Just off the main road heading north—about 95 miles outside of Medina—are the remains of Khaybar, a striking oasis that is home to the "Masada of Arabia." At the summit of what is still known as the "Mountain of the Jews" is the Jewish fortress of Qamos. Essentially forgotten by Jews today, this ancient center of Jewish life is remembered throughout the Muslim world, and particularly by Shia, as the scene of a pivotal battle in early Islamic history.


Khaybar was divided into three districts—Nataah, Shaq, and Katibah—each of which contained several villages and citadels, often perched on the high ground overlooking the extensive date palm groves, corn fields, and other crops below1. The region's volcanic soil and moderate climate made it well-suited for agriculture2. In addition to cultivation, the residents were accomplished traders, metal workers, and silk garment producers. These highly prized skills enabled Khaybar to thrive and amass great wealth, especially in comparison to the other communities of the Hijaz.

   حصون اليهود في خيبر2

However, these assets proved to be a liability in the tumultuous political environment of 7th century Arabia. According to traditional Islamic sources, in 628, the Prophet Muhammad concluded a peace agreement with Mecca's Quraysh tribe at Hudaibiyah, thus giving him a freehand to consolidate power before the inevitable final assault on Mecca. With Medina's security assured by the treaty, the Prophet turned his attention to a prior dispute dating to 625 with the Banu Nadir, a Jewish tribe he had expelled from Medina. They had subsequently sought refuge with their northern co-religionists3.

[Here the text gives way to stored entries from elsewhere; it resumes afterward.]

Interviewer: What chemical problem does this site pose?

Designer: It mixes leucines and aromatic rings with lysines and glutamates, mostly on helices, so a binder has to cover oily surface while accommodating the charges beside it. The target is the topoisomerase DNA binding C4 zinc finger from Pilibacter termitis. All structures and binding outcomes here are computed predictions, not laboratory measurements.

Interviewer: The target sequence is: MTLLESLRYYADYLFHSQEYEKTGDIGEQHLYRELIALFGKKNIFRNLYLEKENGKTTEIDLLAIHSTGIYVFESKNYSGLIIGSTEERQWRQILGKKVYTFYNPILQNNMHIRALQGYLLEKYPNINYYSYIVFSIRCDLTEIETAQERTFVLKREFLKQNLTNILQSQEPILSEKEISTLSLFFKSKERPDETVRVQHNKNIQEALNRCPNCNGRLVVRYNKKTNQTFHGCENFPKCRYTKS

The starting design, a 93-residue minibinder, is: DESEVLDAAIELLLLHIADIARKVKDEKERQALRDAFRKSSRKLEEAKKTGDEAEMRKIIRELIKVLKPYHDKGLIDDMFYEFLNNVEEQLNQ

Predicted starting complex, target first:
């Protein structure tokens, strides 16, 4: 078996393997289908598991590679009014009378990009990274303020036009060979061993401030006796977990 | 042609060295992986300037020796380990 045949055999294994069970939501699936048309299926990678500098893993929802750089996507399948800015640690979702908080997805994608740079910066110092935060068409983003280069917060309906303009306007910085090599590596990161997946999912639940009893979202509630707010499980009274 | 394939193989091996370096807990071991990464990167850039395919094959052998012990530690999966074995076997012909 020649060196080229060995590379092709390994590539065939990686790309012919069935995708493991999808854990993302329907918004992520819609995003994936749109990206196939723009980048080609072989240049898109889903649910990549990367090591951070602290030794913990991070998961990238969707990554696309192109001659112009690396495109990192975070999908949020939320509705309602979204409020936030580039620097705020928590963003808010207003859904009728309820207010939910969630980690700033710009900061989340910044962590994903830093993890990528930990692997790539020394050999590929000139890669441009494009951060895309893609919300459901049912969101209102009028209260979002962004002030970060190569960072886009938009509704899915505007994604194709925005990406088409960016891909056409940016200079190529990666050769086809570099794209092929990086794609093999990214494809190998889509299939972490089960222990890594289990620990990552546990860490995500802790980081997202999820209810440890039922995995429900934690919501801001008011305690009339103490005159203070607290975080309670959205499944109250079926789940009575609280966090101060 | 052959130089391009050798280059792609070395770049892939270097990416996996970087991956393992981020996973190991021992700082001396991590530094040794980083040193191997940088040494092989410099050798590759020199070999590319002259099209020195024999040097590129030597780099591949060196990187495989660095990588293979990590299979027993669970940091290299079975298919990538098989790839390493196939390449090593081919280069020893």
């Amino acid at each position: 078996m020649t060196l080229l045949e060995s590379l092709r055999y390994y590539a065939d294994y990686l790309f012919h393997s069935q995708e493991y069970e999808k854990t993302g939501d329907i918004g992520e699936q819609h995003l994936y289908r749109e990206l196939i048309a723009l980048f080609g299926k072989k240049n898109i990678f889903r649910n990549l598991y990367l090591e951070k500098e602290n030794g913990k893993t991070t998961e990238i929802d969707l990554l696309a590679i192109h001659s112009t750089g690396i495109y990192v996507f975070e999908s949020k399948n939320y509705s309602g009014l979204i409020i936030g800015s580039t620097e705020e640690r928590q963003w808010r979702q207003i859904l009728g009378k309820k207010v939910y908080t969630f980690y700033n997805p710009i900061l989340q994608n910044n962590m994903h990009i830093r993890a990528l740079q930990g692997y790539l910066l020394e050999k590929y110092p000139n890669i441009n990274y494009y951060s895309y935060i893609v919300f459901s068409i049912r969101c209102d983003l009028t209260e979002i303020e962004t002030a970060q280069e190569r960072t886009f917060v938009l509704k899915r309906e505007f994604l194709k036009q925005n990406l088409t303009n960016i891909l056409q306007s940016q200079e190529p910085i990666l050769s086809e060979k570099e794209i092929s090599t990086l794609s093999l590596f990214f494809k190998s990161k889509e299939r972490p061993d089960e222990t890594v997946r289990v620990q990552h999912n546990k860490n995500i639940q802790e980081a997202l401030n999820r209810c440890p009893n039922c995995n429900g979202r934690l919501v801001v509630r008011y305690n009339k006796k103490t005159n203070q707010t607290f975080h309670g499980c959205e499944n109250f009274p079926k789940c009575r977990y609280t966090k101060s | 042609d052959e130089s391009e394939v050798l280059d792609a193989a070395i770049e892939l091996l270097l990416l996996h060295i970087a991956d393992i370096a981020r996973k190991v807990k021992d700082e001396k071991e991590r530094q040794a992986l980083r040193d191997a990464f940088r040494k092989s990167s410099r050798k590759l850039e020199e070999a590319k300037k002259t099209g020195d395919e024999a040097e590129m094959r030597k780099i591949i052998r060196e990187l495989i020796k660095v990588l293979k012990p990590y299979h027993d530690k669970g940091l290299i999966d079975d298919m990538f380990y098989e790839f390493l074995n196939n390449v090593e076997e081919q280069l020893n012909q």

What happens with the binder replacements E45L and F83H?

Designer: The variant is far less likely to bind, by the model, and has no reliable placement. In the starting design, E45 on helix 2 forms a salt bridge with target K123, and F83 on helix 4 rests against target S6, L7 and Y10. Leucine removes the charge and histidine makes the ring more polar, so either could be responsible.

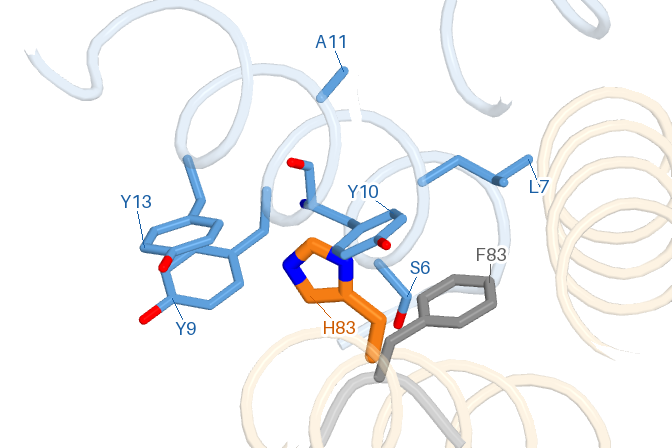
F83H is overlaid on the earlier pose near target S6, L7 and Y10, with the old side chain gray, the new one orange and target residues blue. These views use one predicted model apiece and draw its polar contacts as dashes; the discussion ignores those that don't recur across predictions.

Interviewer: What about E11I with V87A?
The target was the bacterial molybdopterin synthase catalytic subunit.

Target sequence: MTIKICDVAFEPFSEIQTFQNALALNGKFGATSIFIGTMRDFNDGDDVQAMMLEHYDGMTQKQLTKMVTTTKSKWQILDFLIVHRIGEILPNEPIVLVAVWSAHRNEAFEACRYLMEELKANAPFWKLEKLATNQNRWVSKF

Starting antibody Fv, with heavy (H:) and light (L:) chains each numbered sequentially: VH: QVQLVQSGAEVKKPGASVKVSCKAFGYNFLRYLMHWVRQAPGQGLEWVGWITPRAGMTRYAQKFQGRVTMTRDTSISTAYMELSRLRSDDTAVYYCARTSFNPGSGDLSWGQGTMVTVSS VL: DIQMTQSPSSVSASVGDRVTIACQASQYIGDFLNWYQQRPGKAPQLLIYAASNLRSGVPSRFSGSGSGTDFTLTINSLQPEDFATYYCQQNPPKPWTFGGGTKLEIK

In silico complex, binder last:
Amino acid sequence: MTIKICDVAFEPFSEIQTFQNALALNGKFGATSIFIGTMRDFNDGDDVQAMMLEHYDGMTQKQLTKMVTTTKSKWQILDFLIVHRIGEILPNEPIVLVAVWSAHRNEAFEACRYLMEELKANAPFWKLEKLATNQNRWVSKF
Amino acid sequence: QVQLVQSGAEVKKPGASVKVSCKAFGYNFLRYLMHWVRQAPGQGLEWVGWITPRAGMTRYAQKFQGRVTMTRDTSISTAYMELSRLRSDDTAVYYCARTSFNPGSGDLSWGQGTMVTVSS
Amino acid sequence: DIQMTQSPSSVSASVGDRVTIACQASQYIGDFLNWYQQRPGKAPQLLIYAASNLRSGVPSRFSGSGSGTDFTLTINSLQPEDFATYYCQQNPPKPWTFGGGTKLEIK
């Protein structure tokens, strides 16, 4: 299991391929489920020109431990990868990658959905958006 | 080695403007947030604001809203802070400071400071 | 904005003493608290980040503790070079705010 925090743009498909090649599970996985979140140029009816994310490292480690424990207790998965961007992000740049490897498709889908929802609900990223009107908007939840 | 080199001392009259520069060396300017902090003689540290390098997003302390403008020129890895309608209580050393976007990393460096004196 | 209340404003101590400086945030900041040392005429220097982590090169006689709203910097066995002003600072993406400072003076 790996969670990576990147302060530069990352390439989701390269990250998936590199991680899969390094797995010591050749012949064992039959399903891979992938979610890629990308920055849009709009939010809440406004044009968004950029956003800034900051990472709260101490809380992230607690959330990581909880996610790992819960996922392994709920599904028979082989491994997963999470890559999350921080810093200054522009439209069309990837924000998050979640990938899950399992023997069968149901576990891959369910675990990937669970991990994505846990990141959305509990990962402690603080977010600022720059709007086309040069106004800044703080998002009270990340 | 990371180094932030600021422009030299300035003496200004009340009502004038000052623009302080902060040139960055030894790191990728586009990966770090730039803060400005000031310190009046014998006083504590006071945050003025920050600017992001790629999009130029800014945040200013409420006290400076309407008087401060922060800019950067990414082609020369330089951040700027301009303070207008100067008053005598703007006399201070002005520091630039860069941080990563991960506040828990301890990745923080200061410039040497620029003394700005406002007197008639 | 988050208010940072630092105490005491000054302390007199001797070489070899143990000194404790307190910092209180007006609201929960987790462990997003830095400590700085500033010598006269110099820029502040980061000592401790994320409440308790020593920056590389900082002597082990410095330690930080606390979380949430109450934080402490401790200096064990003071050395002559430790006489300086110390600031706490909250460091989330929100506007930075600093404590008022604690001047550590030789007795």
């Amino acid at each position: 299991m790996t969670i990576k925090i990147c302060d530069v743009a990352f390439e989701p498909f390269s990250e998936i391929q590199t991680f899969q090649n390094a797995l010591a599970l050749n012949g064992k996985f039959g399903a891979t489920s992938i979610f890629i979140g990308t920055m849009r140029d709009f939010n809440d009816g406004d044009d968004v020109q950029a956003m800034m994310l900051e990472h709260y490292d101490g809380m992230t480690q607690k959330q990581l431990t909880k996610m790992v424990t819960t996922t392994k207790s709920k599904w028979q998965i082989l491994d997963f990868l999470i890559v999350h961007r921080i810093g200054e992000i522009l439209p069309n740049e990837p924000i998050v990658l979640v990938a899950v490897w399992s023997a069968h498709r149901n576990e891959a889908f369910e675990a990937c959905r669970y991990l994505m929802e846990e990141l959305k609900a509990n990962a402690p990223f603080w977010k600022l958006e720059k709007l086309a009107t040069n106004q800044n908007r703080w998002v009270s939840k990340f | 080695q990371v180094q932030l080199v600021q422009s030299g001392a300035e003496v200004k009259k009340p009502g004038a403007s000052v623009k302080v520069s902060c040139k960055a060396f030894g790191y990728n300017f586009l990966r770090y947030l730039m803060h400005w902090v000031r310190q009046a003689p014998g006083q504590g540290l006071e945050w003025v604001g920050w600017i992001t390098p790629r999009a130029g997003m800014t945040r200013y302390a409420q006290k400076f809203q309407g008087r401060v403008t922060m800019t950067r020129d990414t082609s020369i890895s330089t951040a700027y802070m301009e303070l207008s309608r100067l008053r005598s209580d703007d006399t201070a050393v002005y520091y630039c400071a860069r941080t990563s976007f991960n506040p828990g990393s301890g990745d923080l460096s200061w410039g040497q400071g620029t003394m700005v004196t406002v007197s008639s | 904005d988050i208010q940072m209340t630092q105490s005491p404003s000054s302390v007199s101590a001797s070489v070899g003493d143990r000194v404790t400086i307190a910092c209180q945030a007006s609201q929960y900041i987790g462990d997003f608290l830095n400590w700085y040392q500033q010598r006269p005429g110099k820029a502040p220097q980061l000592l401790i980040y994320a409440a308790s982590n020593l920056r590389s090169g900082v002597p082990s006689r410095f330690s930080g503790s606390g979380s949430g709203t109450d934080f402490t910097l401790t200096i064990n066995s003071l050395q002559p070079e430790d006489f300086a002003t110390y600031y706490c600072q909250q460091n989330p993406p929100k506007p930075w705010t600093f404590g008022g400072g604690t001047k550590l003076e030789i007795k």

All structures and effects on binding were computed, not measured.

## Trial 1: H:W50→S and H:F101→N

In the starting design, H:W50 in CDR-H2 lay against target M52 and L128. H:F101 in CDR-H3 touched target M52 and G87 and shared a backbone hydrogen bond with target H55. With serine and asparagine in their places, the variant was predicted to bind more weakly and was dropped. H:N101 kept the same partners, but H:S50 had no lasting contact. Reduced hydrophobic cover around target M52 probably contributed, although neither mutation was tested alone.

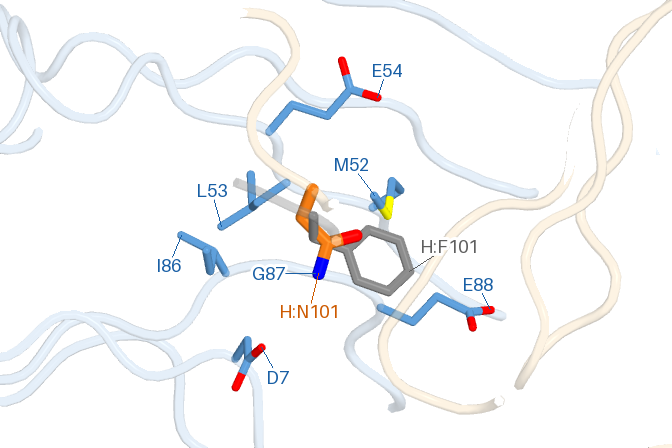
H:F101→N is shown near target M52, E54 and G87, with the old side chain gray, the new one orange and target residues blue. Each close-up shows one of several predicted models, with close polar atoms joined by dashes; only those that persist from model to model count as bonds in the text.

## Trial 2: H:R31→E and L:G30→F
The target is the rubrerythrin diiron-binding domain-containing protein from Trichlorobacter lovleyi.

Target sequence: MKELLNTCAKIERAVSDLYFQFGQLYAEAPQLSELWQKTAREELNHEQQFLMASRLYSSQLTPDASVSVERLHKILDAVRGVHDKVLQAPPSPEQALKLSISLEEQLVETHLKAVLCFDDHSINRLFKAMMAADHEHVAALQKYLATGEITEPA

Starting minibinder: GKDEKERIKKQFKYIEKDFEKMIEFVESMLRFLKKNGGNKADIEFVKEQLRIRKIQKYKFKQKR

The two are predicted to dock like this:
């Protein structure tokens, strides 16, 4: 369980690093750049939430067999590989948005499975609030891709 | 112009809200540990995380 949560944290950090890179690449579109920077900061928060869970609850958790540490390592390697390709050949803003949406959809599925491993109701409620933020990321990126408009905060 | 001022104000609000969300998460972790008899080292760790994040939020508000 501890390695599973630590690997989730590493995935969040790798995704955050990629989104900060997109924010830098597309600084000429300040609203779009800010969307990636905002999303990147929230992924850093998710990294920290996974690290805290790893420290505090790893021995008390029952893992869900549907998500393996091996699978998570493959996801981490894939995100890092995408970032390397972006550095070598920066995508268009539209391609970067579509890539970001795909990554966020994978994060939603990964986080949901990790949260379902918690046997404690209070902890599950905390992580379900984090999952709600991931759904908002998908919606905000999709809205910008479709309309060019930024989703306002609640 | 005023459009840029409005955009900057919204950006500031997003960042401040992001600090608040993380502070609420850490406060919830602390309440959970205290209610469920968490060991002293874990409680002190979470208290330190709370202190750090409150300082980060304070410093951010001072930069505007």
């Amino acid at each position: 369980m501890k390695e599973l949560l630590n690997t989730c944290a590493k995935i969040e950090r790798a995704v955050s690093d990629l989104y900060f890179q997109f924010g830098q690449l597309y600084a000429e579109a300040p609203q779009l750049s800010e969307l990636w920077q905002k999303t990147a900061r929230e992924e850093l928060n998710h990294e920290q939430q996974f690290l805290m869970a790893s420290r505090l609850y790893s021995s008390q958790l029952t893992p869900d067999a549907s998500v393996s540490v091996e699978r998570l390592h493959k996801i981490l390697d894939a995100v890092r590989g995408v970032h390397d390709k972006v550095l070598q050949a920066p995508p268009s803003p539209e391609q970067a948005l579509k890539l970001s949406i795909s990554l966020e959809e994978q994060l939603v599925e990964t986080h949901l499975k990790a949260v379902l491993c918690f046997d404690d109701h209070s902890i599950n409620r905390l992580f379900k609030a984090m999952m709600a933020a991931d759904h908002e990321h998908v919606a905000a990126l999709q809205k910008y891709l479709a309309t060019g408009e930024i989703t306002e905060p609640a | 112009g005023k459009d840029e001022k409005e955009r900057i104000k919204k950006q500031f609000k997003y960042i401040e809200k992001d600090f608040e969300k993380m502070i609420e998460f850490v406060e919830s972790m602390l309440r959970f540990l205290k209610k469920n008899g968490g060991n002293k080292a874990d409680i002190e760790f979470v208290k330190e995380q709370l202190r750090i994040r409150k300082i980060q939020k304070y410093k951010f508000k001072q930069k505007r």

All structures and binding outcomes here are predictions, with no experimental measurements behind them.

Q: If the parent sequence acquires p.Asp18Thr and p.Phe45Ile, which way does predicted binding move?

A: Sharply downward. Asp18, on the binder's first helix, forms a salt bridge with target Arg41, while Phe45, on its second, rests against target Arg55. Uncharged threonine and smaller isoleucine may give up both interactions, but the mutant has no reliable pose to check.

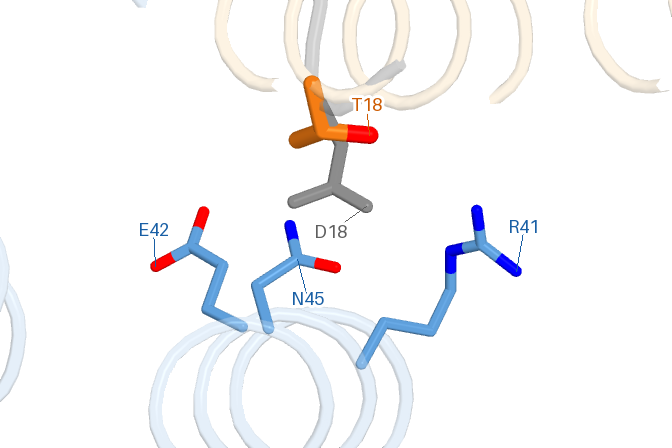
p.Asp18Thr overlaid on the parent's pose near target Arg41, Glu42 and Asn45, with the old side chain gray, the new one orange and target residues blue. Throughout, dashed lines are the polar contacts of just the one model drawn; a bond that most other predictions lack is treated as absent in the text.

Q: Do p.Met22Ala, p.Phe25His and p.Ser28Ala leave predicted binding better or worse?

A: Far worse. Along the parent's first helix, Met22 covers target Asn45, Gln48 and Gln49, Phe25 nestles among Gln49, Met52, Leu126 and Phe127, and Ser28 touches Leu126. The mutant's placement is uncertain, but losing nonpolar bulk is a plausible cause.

Sixteen-hundred soldiers and one to two hundred cavalry marched on Khaybar under the Prophet's colors. Due to their rapid and strategic approach—Khaybar was cut off from its allies—the inhabitants were unprepared for the attack. While several villages and fortifications fell fairly quickly after being besieged, these defeats bought enough time for a proper defense to be mounted at those places the Jews still held. At Katibah, for example, some of the Jewish defenders arrayed themselves in the open before the Prophet's army, the imposing citadel of Qamos at their backs.

The hubris of Khaybar's leaders, who had thought their fortifications were impregnable, and Ali's battlefield heroics contributed to a decisive defeat for the Jewish resistance. Qamos surrendered, as did the last hold-outs not long thereafter. The terms of surrender allowed the Jews the option to flee without their property, or to stay and retain at least their land, provided that half of its yearly yield was paid in taxes. The latter became known in Shari'a law as jizyah, the special tax (though, usually at a lower rate) thereafter required of all non-Muslims in Islamic countries. The immediate aftermath of the conquest saw the uncovering of hidden treasurers, and, following her husband's murder, the beautiful Jewess Safiya was taken by the Prophet as a wife.

Jews continued to live in Khaybar even after formal expulsion in 642, but it never regained its former splendor. Khaybar's refugees are said to have settled primarily in Kufa (in Iraq), Jericho, and in the case of the Muhamara clan, Tiberias.4 The ruins of Khaybar are preserved as an antiquities site by the Kingdom of Saudi Arabia. While barbwire prevents access to the heights, the cemetery and other low-lying areas are accessible.